Multi-omics analysis of soy isoflavone-induced responses in rumen fermentation, endocrine status and milk production in cows with varying milk yields
摘要
Improving milk yield and feed efficiency is pivotal for climate-smart dairy systems, as rumen mediated fermentation governs energy and nitrogen utilization and thereby greenhouse-gas emission intensity. Soybean isoflavones (SIF) may modulate rumen fermentation, yet their effects on rumen function, microbiome features, host endocrine/metabolic responses, and lactation performance-particularly across cows with divergent milk-yield phenotypes-remain unclear.

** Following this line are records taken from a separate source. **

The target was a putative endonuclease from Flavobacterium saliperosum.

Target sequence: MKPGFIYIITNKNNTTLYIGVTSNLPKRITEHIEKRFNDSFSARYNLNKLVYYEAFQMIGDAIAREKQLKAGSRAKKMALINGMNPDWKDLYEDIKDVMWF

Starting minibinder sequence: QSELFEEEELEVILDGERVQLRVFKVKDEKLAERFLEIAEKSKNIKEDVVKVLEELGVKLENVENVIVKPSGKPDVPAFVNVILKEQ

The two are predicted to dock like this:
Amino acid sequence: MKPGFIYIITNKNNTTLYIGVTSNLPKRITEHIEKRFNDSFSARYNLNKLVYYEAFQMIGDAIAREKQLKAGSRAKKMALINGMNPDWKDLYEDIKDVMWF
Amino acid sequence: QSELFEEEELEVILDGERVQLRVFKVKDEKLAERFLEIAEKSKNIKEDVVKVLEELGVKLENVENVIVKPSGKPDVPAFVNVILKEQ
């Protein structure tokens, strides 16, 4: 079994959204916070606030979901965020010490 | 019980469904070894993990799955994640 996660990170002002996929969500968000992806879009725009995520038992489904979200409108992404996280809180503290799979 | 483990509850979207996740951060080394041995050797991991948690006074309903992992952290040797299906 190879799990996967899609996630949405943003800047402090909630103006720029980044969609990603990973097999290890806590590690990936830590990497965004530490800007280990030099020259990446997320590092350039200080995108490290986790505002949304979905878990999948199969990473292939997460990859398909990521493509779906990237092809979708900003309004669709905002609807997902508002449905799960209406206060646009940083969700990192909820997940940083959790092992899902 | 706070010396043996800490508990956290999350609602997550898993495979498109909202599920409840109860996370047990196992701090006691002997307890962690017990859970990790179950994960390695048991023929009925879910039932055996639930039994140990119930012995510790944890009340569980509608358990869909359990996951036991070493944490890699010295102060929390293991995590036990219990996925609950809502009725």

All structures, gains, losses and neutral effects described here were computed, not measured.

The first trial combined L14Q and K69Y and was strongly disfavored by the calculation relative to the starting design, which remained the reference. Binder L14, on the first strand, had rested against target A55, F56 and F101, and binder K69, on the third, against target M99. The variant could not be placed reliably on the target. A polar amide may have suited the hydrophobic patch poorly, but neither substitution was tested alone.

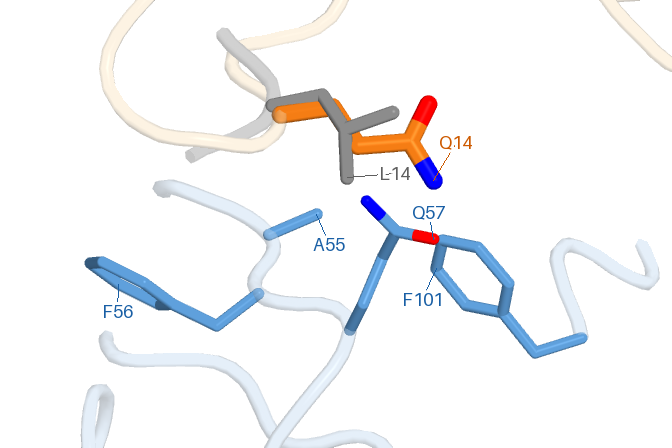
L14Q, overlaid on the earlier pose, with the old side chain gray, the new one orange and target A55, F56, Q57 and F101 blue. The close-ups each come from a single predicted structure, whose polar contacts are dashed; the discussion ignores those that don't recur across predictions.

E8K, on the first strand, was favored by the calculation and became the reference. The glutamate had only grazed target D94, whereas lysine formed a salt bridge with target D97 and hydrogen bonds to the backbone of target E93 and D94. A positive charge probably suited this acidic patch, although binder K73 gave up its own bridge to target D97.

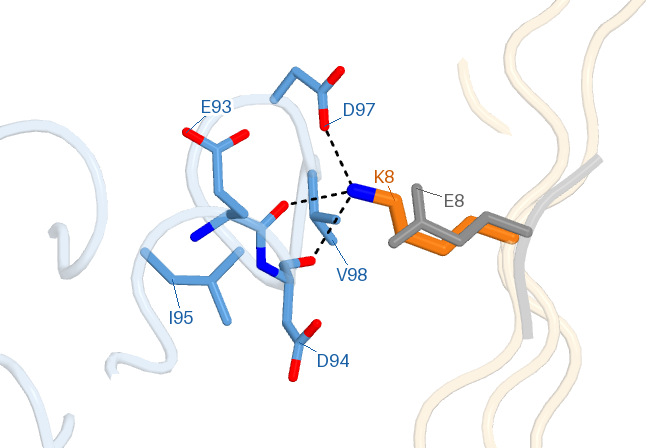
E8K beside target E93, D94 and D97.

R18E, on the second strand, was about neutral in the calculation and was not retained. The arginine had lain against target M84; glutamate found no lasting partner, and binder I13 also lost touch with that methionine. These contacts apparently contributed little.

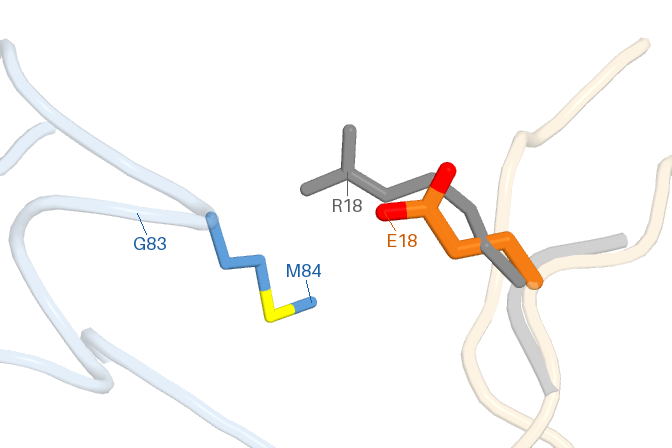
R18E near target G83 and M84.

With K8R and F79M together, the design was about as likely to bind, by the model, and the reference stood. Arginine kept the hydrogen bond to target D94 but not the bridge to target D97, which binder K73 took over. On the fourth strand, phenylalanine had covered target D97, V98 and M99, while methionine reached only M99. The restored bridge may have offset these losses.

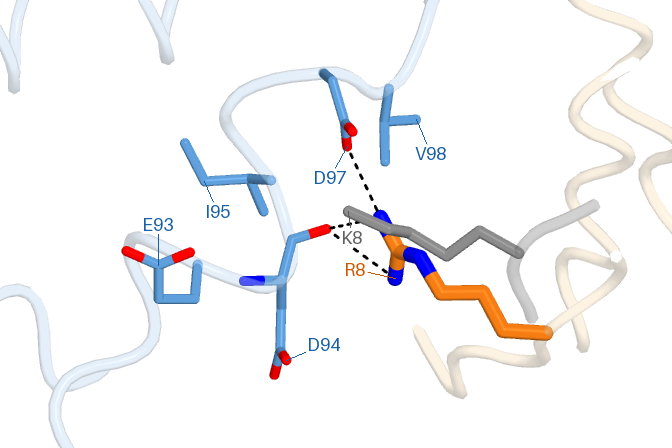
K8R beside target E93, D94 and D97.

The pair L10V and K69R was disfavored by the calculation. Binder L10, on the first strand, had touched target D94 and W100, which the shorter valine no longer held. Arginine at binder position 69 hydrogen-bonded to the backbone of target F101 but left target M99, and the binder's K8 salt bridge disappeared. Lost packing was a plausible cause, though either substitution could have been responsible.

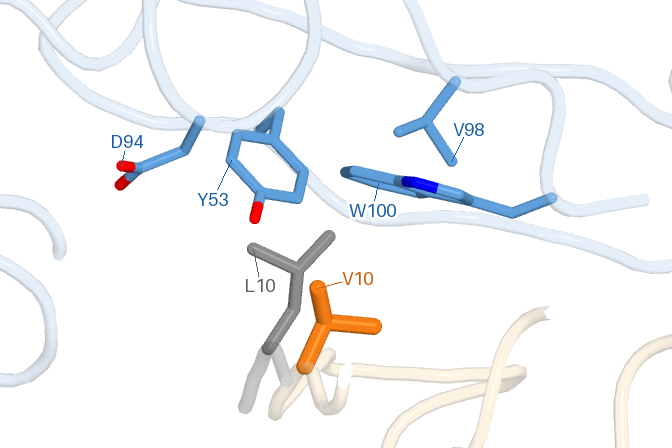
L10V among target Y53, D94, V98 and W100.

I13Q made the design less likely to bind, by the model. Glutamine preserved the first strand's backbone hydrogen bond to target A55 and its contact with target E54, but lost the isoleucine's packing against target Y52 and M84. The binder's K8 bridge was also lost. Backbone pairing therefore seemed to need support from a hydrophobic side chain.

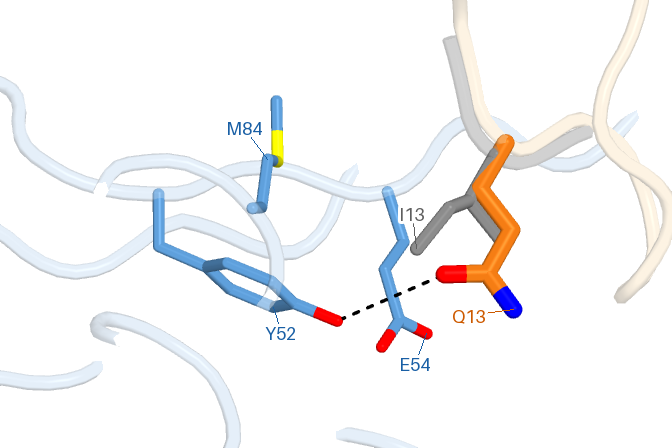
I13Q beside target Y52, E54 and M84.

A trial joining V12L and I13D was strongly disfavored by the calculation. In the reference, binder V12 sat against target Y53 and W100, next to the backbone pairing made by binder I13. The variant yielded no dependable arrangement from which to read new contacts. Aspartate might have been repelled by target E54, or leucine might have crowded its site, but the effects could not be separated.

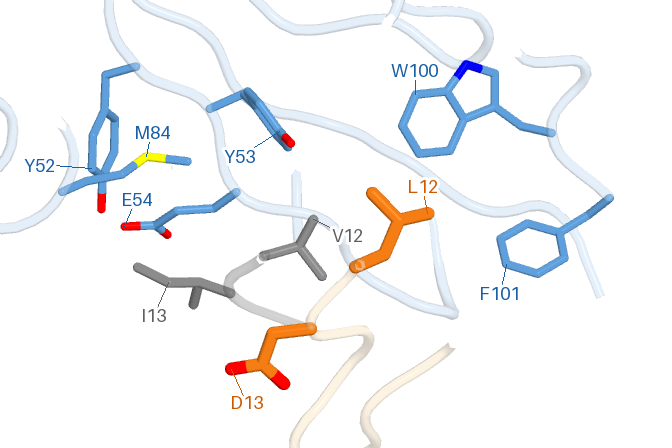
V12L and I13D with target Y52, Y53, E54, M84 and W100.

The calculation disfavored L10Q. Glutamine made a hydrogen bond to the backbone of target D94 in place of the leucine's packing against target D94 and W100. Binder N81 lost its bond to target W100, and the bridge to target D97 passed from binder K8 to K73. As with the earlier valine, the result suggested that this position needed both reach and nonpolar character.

ResultsFifty‑six lactating Holstein cows (28 high‑yield cows, HY; 28 low‑yield cows, LY) were divided into two categories by milk yield. Within each yield category, cows were randomly assigned to one of two dietary treatments: a basal diet (Control) or the basal diet supplemented with SIF at 0.01% of dry matter. This yielded a 2 × 2 factorial design with four experimental groups (n = 14 per group): high‑yield control (HCON), high‑yield SIF (HSIF), low‑yield control (LCON), and low‑yield SIF (LSIF). SIF increased milk yield by 8.75% and improved fat-corrected milk (+ 7.20%), dry matter intake (+ 3.20%), and feed efficiency (+ 3.26%), with larger gains in HY cows (milk yield + 8.89%; feed efficiency + 4.55%). Rumen fermentation shifted toward a more energetically favorable profile, with lower acetate (– 2.70%), higher propionate (+ 4.55%), and a reduced acetate-to-propionate ratio (– 7.02%), accompanied by increased microbial crude protein (+ 21.53%) without changes in pH or NH3-N. SIF altered endocrine status irrespective of phenotype, increasing estradiol and progesterone while decreasing prolactin and growth hormone, and reduced blood ALP, lactate, and triglycerides. Metagenomics indicated phenotype-dependent microbial and functional responses to SIF: HY cows showed enrichment of taxa (e.g., Caudoviricetes sp., Eubacterium sp., and Butyrivibrio sp.) associated with amino-acid, cofactor metabolism and propionate pathways, whereas LY cows exhibited enrichment of Prevotella sp. and Bacteroides sp. with functions favoring carbohydrate degradation. The HCON group exhibited greater abundances of Prevotella sp. and Hallella spp. with enhanced carbohydrate degradation functions, whereas the LCON group was enriched in Ruminococcus sp. and Methanobrevibacter sp., associated with methane metabolism.
ConclusionsIn conclusion, this study highlights the potential of SIF supplementation to improve lactation efficiency, modulate rumen microecology and endocrine function in dairy cows. These findings establish a theoretical framework for achieving efficient and precise feeding management on large-scale dairy farms.